**Activity**
Please set down each of the lines below once more, exactly, omitting all pictures.

**Task input**
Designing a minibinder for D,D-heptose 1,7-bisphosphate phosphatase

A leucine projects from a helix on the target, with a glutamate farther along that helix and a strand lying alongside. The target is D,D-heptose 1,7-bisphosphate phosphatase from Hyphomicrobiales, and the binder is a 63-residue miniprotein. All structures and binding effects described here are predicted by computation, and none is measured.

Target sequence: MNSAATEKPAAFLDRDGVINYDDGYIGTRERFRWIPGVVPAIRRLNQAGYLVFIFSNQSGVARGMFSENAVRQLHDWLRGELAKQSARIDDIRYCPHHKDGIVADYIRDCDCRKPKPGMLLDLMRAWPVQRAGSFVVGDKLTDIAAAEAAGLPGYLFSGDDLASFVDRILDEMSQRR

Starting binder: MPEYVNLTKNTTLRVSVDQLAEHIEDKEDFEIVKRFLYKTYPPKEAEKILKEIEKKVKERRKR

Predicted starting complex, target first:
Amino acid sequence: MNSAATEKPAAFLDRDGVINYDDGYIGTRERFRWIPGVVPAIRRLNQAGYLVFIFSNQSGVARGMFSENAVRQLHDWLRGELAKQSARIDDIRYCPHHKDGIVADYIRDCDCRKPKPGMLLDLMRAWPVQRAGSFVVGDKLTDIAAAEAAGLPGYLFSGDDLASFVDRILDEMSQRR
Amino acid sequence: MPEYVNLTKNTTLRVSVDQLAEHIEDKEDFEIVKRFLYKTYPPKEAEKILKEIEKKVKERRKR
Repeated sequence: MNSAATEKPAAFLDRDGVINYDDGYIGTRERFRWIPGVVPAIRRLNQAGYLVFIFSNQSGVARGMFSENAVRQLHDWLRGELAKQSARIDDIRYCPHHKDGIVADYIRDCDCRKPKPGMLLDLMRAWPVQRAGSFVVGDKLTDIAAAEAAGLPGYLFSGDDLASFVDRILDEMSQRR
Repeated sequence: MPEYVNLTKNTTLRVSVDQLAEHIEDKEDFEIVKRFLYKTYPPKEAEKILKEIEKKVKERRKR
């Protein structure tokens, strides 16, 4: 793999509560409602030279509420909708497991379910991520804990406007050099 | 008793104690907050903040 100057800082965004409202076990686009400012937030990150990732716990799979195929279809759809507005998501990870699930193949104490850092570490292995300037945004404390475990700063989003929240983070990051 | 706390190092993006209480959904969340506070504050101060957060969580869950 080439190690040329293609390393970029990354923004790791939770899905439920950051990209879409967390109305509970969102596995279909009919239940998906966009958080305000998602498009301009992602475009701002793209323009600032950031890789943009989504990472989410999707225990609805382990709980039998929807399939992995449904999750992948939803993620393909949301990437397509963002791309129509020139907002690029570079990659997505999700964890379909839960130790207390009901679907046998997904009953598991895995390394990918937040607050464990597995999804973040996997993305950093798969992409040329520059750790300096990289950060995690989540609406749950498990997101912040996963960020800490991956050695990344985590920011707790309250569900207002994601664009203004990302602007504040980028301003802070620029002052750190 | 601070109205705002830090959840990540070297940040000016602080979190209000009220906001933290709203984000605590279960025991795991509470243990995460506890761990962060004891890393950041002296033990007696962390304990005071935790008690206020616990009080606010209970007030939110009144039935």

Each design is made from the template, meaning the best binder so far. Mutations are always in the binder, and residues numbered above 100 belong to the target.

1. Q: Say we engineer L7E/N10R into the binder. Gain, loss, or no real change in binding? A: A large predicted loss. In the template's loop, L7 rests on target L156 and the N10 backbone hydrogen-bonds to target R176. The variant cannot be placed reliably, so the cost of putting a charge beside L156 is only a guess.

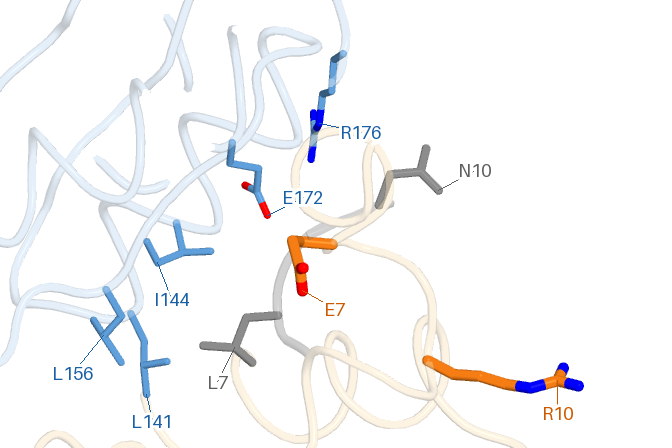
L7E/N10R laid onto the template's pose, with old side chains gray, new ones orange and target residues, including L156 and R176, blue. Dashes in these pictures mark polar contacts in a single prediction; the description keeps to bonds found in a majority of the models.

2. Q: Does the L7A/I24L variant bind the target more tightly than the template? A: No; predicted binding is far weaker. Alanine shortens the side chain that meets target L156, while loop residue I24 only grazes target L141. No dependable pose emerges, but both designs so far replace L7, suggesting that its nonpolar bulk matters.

**Task output**
Designing a minibinder for D,D-heptose 1,7-bisphosphate phosphatase

A leucine projects from a helix on the target, with a glutamate farther along that helix and a strand lying alongside. The target is D,D-heptose 1,7-bisphosphate phosphatase from Hyphomicrobiales, and the binder is a 63-residue miniprotein. All structures and binding effects described here are predicted by computation, and none is measured.

Target sequence: MNSAATEKPAAFLDRDGVINYDDGYIGTRERFRWIPGVVPAIRRLNQAGYLVFIFSNQSGVARGMFSENAVRQLHDWLRGELAKQSARIDDIRYCPHHKDGIVADYIRDCDCRKPKPGMLLDLMRAWPVQRAGSFVVGDKLTDIAAAEAAGLPGYLFSGDDLASFVDRILDEMSQRR

Starting binder: MPEYVNLTKNTTLRVSVDQLAEHIEDKEDFEIVKRFLYKTYPPKEAEKILKEIEKKVKERRKR

Predicted starting complex, target first:
Amino acid sequence: MNSAATEKPAAFLDRDGVINYDDGYIGTRERFRWIPGVVPAIRRLNQAGYLVFIFSNQSGVARGMFSENAVRQLHDWLRGELAKQSARIDDIRYCPHHKDGIVADYIRDCDCRKPKPGMLLDLMRAWPVQRAGSFVVGDKLTDIAAAEAAGLPGYLFSGDDLASFVDRILDEMSQRR
Amino acid sequence: MPEYVNLTKNTTLRVSVDQLAEHIEDKEDFEIVKRFLYKTYPPKEAEKILKEIEKKVKERRKR
Repeated sequence: MNSAATEKPAAFLDRDGVINYDDGYIGTRERFRWIPGVVPAIRRLNQAGYLVFIFSNQSGVARGMFSENAVRQLHDWLRGELAKQSARIDDIRYCPHHKDGIVADYIRDCDCRKPKPGMLLDLMRAWPVQRAGSFVVGDKLTDIAAAEAAGLPGYLFSGDDLASFVDRILDEMSQRR
Repeated sequence: MPEYVNLTKNTTLRVSVDQLAEHIEDKEDFEIVKRFLYKTYPPKEAEKILKEIEKKVKERRKR
């Protein structure tokens, strides 16, 4: 793999509560409602030279509420909708497991379910991520804990406007050099 | 008793104690907050903040 100057800082965004409202076990686009400012937030990150990732716990799979195929279809759809507005998501990870699930193949104490850092570490292995300037945004404390475990700063989003929240983070990051 | 706390190092993006209480959904969340506070504050101060957060969580869950 080439190690040329293609390393970029990354923004790791939770899905439920950051990209879409967390109305509970969102596995279909009919239940998906966009958080305000998602498009301009992602475009701002793209323009600032950031890789943009989504990472989410999707225990609805382990709980039998929807399939992995449904999750992948939803993620393909949301990437397509963002791309129509020139907002690029570079990659997505999700964890379909839960130790207390009901679907046998997904009953598991895995390394990918937040607050464990597995999804973040996997993305950093798969992409040329520059750790300096990289950060995690989540609406749950498990997101912040996963960020800490991956050695990344985590920011707790309250569900207002994601664009203004990302602007504040980028301003802070620029002052750190 | 601070109205705002830090959840990540070297940040000016602080979190209000009220906001933290709203984000605590279960025991795991509470243990995460506890761990962060004891890393950041002296033990007696962390304990005071935790008690206020616990009080606010209970007030939110009144039935």

Each design is made from the template, meaning the best binder so far. Mutations are always in the binder, and residues numbered above 100 belong to the target.

1. Q: Say we engineer L7E/N10R into the binder. Gain, loss, or no real change in binding? A: A large predicted loss. In the template's loop, L7 rests on target L156 and the N10 backbone hydrogen-bonds to target R176. The variant cannot be placed reliably, so the cost of putting a charge beside L156 is only a guess.

L7E/N10R laid onto the template's pose, with old side chains gray, new ones orange and target residues, including L156 and R176, blue. Dashes in these pictures mark polar contacts in a single prediction; the description keeps to bonds found in a majority of the models.

2. Q: Does the L7A/I24L variant bind the target more tightly than the template? A: No; predicted binding is far weaker. Alanine shortens the side chain that meets target L156, while loop residue I24 only grazes target L141. No dependable pose emerges, but both designs so far replace L7, suggesting that its nonpolar bulk matters.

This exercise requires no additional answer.